Treize ans séparent Holy Motors, le cinquième long métrage de Leos Carax, du précédent. Plus qu’un retour, Holy Motors poursuit ce que Carax avait déjà entrepris avec ses autres films : rien moins que de retraverser le cinéma, en actualisant sa force primitive, pour filmer ici et maintenant. On pourrait résumer autrement cette trajectoire, en reprenant ses propres mots sur un autre cinéaste, à une façon que ses films inventent « de se tenir droit debout sur le fil vacillant qui relie leur auteur, ses peines et ses lumières, aux peines et aux lumières du monde alentour. »

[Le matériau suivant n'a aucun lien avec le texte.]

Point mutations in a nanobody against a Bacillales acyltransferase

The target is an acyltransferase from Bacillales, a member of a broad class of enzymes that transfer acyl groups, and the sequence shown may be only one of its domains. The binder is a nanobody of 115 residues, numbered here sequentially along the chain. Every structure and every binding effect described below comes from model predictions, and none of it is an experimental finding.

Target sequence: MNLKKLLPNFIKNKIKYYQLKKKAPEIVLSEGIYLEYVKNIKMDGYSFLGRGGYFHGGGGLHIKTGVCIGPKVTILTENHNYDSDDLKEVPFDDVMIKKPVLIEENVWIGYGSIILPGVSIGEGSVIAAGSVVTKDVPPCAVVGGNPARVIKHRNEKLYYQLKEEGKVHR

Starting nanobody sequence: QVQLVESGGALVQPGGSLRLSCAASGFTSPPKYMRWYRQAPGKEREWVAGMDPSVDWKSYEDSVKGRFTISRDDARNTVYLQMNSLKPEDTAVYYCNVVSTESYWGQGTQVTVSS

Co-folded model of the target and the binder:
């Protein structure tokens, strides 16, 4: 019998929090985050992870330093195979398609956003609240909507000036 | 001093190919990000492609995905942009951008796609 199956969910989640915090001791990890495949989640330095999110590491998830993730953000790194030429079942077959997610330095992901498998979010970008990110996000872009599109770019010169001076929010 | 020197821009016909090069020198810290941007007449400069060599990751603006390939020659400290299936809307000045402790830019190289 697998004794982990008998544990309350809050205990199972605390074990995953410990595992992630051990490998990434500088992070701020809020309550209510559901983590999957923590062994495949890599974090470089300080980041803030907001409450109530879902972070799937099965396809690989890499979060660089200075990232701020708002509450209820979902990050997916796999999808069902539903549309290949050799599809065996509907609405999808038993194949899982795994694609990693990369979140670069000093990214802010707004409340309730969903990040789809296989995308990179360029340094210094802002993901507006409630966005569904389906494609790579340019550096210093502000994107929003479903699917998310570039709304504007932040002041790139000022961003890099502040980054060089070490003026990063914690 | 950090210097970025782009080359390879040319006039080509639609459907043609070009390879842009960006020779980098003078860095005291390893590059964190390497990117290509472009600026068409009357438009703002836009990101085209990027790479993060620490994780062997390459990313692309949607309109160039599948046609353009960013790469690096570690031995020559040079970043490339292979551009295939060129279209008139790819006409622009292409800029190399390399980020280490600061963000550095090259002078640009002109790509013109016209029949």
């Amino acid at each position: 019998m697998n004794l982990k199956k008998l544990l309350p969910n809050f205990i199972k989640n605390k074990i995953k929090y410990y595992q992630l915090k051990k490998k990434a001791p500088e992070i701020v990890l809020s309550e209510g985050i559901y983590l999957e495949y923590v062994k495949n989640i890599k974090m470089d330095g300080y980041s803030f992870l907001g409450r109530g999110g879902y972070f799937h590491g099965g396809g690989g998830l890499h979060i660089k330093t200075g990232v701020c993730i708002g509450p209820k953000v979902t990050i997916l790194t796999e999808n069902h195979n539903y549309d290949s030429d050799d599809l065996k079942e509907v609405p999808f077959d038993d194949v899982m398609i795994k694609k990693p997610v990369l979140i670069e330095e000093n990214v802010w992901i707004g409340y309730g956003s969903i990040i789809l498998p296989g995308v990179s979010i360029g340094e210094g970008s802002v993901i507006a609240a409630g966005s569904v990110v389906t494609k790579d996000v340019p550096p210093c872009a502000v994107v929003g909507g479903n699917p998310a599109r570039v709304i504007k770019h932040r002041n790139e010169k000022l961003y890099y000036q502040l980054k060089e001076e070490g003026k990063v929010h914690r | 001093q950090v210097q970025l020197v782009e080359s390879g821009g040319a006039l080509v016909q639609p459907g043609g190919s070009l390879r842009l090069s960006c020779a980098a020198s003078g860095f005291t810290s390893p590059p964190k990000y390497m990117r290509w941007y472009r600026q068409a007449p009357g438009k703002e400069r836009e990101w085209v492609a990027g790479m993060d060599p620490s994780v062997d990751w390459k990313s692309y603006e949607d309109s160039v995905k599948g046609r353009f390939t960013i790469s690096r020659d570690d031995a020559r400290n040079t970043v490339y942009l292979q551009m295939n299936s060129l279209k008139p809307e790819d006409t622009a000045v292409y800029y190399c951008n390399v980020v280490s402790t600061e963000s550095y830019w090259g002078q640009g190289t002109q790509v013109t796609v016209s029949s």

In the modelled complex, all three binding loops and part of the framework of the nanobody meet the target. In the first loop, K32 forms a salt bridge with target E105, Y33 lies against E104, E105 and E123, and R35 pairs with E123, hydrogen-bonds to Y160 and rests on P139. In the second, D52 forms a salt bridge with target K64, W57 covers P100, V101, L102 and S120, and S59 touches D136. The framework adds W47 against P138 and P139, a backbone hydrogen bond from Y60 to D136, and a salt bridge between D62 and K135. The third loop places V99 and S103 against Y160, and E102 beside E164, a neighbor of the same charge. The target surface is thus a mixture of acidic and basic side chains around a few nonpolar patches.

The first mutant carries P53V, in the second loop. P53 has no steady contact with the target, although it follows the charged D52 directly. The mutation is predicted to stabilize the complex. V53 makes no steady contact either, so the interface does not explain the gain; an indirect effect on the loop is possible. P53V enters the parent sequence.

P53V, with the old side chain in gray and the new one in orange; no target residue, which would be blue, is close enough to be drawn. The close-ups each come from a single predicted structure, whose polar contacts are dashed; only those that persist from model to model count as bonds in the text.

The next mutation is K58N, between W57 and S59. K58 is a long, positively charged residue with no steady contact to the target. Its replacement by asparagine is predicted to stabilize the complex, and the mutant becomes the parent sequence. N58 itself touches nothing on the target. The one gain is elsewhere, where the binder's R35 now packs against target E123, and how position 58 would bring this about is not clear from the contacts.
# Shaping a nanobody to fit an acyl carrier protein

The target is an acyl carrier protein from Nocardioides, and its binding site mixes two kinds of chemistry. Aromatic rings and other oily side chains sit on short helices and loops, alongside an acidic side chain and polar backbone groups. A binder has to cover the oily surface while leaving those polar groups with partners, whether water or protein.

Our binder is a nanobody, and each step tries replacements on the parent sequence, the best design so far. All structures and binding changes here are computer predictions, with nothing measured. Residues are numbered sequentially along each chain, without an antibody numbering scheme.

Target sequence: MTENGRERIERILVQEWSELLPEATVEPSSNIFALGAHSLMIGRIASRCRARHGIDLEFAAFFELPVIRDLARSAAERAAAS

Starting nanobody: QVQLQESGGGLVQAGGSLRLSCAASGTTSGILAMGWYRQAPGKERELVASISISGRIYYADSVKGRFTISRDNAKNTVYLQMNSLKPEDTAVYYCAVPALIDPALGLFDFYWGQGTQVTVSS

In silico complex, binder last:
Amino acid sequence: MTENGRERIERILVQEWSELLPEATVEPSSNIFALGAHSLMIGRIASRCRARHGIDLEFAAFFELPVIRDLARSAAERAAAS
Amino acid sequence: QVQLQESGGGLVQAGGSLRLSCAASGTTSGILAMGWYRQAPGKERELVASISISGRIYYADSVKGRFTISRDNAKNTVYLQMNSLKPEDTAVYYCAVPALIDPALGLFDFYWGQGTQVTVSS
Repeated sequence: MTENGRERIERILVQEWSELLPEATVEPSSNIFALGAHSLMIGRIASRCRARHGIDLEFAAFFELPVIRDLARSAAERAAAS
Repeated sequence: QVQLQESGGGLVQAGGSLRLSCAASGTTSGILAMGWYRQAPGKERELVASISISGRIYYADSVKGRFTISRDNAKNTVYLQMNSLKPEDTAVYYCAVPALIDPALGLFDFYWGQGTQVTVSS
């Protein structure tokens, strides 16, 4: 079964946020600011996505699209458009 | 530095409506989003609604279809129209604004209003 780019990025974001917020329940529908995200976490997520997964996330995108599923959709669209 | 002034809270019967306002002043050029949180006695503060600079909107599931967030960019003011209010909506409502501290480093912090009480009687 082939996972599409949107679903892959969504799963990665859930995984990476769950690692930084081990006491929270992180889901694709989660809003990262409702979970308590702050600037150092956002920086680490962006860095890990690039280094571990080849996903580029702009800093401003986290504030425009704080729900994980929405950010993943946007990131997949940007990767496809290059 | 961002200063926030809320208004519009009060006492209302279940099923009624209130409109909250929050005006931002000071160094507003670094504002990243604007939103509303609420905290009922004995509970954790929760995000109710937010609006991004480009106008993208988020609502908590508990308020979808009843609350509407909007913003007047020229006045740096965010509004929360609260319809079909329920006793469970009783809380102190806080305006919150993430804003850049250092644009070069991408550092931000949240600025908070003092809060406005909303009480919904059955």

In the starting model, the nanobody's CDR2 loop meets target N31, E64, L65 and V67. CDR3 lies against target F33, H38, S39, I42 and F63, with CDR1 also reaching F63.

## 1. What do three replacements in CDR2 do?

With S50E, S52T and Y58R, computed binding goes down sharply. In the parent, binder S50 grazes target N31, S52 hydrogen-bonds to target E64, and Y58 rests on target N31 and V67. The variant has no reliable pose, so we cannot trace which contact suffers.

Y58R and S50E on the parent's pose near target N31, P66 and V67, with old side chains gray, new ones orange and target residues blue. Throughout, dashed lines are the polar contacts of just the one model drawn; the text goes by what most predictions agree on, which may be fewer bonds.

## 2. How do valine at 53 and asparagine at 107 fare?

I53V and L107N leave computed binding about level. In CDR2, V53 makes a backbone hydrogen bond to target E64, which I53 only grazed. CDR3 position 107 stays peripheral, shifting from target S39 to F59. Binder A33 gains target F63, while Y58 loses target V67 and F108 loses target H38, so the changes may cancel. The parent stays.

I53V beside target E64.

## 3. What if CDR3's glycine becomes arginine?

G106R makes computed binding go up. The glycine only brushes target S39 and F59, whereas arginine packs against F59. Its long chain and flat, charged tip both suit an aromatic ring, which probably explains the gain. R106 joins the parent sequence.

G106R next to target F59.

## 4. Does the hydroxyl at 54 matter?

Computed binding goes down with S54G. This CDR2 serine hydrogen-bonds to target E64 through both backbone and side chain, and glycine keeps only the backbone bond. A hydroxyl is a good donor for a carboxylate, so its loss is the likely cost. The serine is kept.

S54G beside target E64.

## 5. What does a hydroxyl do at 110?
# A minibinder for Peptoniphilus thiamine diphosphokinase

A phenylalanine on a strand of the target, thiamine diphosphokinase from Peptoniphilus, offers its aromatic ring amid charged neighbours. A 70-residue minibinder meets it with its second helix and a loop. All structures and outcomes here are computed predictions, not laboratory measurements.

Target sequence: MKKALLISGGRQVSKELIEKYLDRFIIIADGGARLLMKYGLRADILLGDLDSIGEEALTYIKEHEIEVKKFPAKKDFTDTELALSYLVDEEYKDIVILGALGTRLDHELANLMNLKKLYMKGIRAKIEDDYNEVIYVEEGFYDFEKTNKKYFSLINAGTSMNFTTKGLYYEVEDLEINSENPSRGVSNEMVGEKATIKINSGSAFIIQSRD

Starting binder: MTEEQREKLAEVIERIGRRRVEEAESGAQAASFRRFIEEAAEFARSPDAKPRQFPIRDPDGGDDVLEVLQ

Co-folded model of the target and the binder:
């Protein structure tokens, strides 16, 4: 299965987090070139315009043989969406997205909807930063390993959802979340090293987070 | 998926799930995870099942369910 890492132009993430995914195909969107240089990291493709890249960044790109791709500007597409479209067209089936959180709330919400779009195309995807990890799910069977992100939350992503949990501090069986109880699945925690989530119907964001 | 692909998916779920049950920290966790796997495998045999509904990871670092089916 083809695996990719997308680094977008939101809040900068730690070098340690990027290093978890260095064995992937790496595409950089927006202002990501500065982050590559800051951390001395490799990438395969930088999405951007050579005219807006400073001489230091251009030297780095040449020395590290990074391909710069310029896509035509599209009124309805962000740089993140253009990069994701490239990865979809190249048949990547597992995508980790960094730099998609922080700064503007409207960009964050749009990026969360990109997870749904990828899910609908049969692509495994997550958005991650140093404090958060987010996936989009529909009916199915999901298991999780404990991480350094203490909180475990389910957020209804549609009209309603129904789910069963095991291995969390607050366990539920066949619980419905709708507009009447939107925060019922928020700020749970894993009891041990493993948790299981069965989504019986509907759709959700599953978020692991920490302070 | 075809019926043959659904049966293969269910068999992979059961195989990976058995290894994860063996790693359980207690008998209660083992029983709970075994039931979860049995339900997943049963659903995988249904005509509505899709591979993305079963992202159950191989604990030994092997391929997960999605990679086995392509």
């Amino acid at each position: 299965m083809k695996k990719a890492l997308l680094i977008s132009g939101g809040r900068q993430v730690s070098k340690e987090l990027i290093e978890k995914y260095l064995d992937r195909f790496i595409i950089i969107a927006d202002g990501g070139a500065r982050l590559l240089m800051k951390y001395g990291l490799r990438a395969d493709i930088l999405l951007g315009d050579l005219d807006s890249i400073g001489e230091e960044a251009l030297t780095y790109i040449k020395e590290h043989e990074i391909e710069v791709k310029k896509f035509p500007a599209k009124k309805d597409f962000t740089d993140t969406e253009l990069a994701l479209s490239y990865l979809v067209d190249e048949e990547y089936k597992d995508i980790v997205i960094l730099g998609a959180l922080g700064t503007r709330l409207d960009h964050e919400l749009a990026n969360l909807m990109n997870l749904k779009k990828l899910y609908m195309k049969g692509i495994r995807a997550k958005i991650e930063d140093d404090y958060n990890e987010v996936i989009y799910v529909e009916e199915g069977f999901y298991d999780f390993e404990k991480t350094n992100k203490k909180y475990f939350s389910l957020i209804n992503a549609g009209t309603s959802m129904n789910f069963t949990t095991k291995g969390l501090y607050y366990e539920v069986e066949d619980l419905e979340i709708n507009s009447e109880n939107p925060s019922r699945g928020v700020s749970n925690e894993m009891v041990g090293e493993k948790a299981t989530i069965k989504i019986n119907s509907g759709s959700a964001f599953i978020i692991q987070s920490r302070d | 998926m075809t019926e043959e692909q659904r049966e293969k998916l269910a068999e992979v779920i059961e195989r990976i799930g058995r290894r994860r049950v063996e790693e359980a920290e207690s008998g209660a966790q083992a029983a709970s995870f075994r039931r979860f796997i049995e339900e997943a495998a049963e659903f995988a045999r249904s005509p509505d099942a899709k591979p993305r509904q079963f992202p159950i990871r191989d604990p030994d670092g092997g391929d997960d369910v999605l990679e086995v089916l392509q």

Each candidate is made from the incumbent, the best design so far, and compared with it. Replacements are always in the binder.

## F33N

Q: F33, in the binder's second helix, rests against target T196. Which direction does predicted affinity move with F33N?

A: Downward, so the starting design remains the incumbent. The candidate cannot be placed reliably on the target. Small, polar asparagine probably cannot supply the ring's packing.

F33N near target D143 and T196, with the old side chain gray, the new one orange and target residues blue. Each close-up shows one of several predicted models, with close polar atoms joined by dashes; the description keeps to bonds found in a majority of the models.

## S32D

Holy Motors a surgi de l’état contemporain du monde et du cinéma. Il en est le symptôme, le constat, la critique et leur dépassement. La suite échevelée de fictions qu’il amorce puis abandonne avec M. Oscar, son personnage transformiste, tire sa substance de notre tumulte quotidien, tout à la fois électrisant et épuisant. Comment Carax a-t-il condensé cette expérience plurielle et chaotique très actuelle
Cet essai entreprend Holy Motors successivement par trois versants qui lui donnent ses formes nouvelles : l’abandon du récit pour des bribes éparses de fictions, aux rengaines déjà jouées, que le film fait délirer, la condition éternellement mutante, hésitant entre virtualité et actualité, de celui qui y agit et les subit ensemble, et la dissolution de l’un dans le multiple, qui dilapide le point de vue en même temps que le sens et la destination des actes comme du film.